An intelligent package contains external or internal indicators that provide information about the history and/or properties and condition of the packaged food. An active package incorporates antioxidant, antimicrobial, etc. components that absorb or release substances that protect the food, extending its consumption deadline . Edible coatings technology consists of the application of a transparent, edible, biodegradable film that is structured around the food and acts as packaging without generating plastic waste. And nanotechnology improves the quality of the packaging: it improves moisture and temperature resistance conditions; and it protects the product. "Its development aims to provide a solution to the economic, ethical and environmental problem of wasting 1,300 million tons of food a year, as well as enabling an approach to the claims of the consumer in the modern world, with the packaging itself signaling the quality or the events that have marked the processing of the product and extending the shelf life of the product," added Leire Goñi.

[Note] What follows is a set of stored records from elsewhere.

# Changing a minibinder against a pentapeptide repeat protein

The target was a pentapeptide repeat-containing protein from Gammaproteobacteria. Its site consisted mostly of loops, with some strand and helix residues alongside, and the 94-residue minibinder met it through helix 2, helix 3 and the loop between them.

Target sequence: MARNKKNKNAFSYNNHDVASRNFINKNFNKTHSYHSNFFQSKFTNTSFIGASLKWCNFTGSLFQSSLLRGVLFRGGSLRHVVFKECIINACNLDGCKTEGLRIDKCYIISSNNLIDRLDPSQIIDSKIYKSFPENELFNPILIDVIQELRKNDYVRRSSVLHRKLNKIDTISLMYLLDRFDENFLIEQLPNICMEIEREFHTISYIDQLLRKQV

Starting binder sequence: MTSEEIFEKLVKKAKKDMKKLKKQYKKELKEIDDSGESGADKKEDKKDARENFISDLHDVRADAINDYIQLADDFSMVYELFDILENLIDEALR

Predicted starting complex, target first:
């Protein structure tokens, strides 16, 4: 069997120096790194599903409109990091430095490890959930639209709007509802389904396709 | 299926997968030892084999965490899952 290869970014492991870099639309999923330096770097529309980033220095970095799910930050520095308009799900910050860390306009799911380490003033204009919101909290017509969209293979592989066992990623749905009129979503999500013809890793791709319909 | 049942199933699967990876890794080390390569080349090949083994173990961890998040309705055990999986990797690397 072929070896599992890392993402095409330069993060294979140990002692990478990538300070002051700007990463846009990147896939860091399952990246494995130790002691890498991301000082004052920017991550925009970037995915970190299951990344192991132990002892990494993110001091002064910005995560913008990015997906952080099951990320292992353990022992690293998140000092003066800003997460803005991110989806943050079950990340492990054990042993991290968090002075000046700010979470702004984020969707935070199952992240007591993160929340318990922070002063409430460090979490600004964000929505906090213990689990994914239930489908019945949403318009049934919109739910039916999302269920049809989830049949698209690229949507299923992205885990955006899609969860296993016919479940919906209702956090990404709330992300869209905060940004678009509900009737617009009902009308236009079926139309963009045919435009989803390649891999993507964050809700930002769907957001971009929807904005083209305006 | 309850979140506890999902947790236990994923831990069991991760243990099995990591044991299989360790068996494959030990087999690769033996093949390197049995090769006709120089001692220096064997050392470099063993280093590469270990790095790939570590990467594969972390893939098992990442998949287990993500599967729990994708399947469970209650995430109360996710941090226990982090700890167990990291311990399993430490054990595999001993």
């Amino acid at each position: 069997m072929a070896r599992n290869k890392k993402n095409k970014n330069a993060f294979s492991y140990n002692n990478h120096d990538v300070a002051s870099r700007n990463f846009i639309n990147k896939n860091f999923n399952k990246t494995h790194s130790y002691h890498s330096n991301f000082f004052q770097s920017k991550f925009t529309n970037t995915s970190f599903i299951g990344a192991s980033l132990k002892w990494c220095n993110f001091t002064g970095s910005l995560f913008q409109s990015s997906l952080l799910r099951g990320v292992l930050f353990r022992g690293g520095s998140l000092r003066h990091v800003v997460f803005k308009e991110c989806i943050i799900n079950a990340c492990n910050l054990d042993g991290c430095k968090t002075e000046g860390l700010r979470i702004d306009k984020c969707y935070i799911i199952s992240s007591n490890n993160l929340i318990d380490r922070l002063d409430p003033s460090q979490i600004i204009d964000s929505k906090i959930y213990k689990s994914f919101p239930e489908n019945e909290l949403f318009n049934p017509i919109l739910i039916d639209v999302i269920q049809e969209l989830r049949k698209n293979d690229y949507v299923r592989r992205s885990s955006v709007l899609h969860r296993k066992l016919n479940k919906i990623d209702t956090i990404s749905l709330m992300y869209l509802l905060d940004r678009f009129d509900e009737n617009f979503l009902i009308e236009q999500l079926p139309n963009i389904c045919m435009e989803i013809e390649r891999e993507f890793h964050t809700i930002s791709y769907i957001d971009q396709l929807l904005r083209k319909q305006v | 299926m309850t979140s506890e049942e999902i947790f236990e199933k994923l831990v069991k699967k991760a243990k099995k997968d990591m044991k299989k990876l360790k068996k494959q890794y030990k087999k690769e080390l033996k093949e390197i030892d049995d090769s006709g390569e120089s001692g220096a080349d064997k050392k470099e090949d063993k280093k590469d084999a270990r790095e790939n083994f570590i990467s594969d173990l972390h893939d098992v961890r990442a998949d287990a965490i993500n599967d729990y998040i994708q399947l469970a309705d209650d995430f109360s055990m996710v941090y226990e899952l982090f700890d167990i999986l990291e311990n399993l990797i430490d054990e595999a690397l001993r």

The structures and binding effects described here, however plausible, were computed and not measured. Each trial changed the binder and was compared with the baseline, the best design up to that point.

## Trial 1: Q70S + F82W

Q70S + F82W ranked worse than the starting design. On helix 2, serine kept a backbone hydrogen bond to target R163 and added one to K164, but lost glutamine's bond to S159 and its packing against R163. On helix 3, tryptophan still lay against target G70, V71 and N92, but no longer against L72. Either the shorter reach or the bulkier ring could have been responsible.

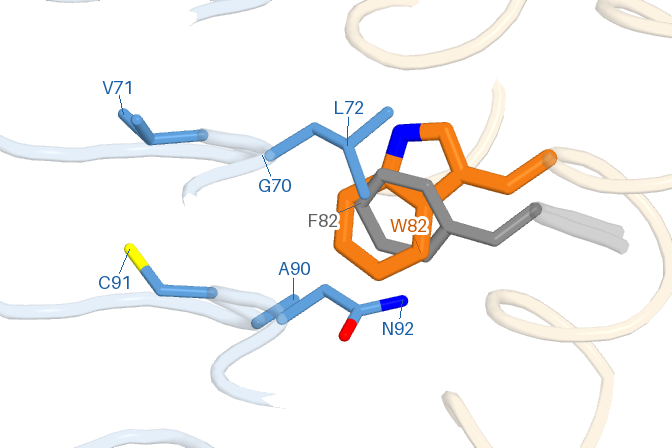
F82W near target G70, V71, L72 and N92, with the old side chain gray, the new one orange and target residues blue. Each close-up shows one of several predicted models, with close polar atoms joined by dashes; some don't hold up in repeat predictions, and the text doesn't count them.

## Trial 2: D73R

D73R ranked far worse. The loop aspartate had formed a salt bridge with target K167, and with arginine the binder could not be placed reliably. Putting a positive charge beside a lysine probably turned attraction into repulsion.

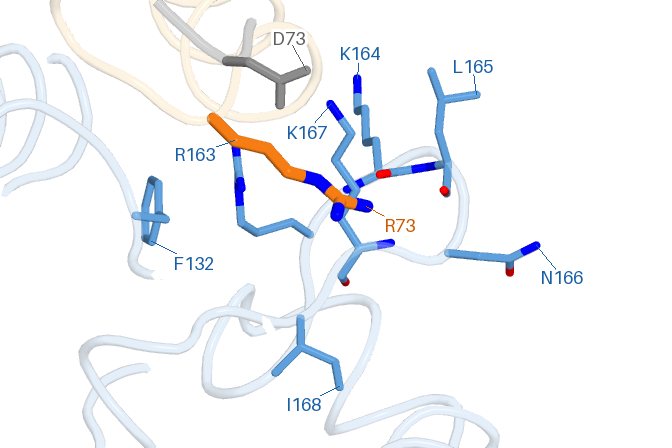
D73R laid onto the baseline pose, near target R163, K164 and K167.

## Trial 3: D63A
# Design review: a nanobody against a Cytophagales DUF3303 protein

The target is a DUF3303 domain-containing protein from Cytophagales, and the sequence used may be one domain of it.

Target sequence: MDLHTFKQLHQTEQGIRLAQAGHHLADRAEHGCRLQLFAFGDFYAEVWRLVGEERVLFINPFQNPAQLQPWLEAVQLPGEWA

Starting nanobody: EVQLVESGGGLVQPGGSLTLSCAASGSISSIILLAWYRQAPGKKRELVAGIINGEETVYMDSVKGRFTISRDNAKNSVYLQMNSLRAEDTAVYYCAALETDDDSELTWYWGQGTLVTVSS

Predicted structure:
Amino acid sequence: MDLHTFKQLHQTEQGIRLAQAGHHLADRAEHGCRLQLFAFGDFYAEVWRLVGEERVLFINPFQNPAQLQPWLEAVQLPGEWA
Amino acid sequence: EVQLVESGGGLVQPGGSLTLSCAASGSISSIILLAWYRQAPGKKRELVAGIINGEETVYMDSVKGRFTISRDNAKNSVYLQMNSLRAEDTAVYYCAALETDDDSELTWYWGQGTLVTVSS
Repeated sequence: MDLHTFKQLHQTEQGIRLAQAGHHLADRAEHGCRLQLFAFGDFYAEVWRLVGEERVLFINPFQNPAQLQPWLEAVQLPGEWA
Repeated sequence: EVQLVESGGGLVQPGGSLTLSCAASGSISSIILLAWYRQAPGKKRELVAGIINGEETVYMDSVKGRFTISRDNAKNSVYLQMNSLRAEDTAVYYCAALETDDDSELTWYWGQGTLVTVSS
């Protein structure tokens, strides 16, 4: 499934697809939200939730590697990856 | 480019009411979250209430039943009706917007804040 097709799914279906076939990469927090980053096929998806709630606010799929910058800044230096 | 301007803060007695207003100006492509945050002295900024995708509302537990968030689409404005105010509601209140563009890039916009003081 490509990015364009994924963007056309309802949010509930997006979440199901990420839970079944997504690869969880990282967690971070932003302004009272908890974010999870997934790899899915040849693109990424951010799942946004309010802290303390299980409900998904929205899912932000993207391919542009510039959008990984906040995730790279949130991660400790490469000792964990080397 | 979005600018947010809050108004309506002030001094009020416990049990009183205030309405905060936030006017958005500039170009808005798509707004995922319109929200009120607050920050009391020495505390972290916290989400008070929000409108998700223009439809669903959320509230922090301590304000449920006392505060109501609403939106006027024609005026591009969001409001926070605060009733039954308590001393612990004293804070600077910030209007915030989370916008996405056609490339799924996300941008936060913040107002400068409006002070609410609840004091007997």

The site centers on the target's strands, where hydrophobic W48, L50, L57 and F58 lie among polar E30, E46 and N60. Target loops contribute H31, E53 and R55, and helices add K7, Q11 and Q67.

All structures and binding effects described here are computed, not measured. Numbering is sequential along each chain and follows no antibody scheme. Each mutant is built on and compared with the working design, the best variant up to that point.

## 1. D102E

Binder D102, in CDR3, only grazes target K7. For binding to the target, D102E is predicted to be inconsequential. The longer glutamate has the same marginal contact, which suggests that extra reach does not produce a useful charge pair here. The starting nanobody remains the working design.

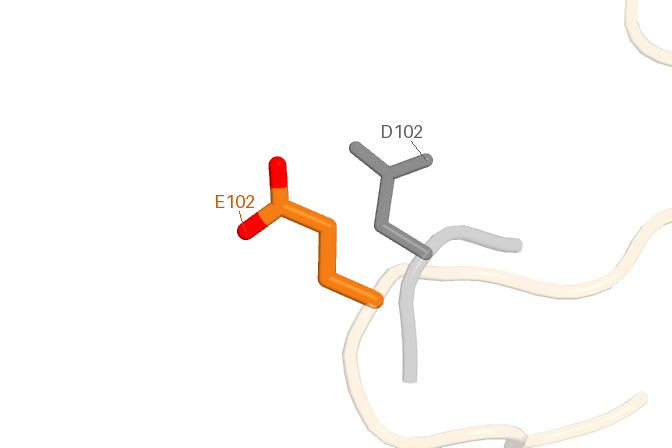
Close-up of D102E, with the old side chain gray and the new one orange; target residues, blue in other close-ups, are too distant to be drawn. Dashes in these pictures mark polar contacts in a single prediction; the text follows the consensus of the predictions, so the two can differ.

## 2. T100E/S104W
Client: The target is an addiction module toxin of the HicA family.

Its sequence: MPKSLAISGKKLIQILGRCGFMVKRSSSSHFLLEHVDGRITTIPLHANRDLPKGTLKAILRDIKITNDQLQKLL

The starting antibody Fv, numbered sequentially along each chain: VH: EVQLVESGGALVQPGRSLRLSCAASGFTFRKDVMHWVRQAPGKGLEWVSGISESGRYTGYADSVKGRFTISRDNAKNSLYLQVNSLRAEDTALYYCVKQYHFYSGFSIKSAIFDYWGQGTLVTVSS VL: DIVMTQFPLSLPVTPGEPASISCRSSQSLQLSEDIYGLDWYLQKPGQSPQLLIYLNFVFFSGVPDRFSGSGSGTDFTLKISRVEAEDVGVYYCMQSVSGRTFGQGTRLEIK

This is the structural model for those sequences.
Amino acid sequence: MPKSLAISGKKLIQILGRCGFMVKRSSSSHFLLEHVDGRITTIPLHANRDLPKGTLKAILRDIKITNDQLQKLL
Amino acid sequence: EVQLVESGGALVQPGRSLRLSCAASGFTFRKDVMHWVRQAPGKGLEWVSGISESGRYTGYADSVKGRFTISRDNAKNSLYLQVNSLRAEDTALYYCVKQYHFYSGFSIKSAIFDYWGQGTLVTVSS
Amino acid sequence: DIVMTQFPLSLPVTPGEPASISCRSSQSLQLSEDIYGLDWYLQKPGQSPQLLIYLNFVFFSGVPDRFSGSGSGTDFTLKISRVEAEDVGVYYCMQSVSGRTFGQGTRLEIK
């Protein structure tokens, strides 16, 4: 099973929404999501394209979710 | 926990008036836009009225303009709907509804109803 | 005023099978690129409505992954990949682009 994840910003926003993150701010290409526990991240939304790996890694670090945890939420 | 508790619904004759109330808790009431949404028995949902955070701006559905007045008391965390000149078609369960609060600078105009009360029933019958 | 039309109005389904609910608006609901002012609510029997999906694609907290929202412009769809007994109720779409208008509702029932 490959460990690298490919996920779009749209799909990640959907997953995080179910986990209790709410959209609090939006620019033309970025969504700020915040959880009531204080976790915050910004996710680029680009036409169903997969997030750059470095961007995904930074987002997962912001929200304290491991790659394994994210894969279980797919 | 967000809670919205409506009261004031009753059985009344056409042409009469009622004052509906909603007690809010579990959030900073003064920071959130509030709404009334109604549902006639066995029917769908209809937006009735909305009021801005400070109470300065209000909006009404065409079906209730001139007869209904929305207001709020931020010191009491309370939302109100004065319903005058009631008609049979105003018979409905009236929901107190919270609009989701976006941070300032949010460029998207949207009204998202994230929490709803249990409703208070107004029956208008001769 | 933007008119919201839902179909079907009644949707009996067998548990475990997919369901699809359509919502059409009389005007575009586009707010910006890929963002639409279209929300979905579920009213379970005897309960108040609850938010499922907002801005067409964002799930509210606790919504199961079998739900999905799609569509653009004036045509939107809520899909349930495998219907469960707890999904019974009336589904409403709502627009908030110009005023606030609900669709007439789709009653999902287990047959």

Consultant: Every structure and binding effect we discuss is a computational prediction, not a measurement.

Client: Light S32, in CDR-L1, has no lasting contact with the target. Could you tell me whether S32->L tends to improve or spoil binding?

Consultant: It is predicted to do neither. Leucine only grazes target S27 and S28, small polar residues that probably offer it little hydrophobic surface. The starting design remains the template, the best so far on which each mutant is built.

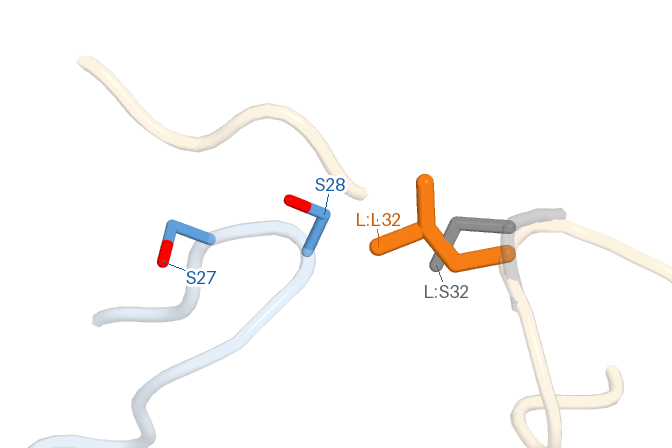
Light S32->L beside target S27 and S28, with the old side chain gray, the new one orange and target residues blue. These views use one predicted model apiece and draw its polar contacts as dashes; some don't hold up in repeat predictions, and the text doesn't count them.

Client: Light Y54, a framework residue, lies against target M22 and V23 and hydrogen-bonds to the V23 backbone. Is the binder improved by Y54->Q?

Those attending the course were also able to learn about the types of plastics that wrap food and the recycling processes for these materials, which aim to obtain materials of optimum quality and purity in order to obtain new products. As explained by the teacher and course director, Itziar Vélaz, 41% of the plastic materials recycled in Spain are reused in construction materials (pipes, profiles, etc.); 22% goes to other markets (footwear, hangers), 14% is used in new packaging and another 9.5% is used in urban furniture.
"The first step to reduce plastic deposits in landfills through recycling is to separate them at source and this requires the partnership citizen and companies, "says Dr. Itziar Vélaz. Plastic bottles and containers, tin cans and beverage cans, yogurt containers, plastic bags, film, cosmetic and hygiene tubes and jars, metal lids, tetrabricks and packaging trays should be deposited in the yellow container. From there, a whole recycling process begins, which can be mechanical, chemical or energy recovery.
"All the material is transported to a plant, where it is separated by type. It is shredded, washed, dried and centrifuged. The material is then homogenized with a mechanical process to obtain a product of uniform color and texture and extruded into long filaments, which are cooled and cut into small pellets (pellets), which are stored in sacks as subject raw material for new applications. Depending on the quantity and diversity of additives in the original plastic, a recycled plastic of greater or lesser purity will be obtained. In this sense, the plastic we choose for our consumer products does not have to be the same for subject ," explains Vélaz. Chemical recycling is complementary to mechanical recycling and consists of depolymerizing the polymers in the starting units, purifying the original plastics and even obtaining industrially useful gases and fuels. Finally, there is the energy recovery process, which allows energy to be obtained in the form of heat and the generation of fuels.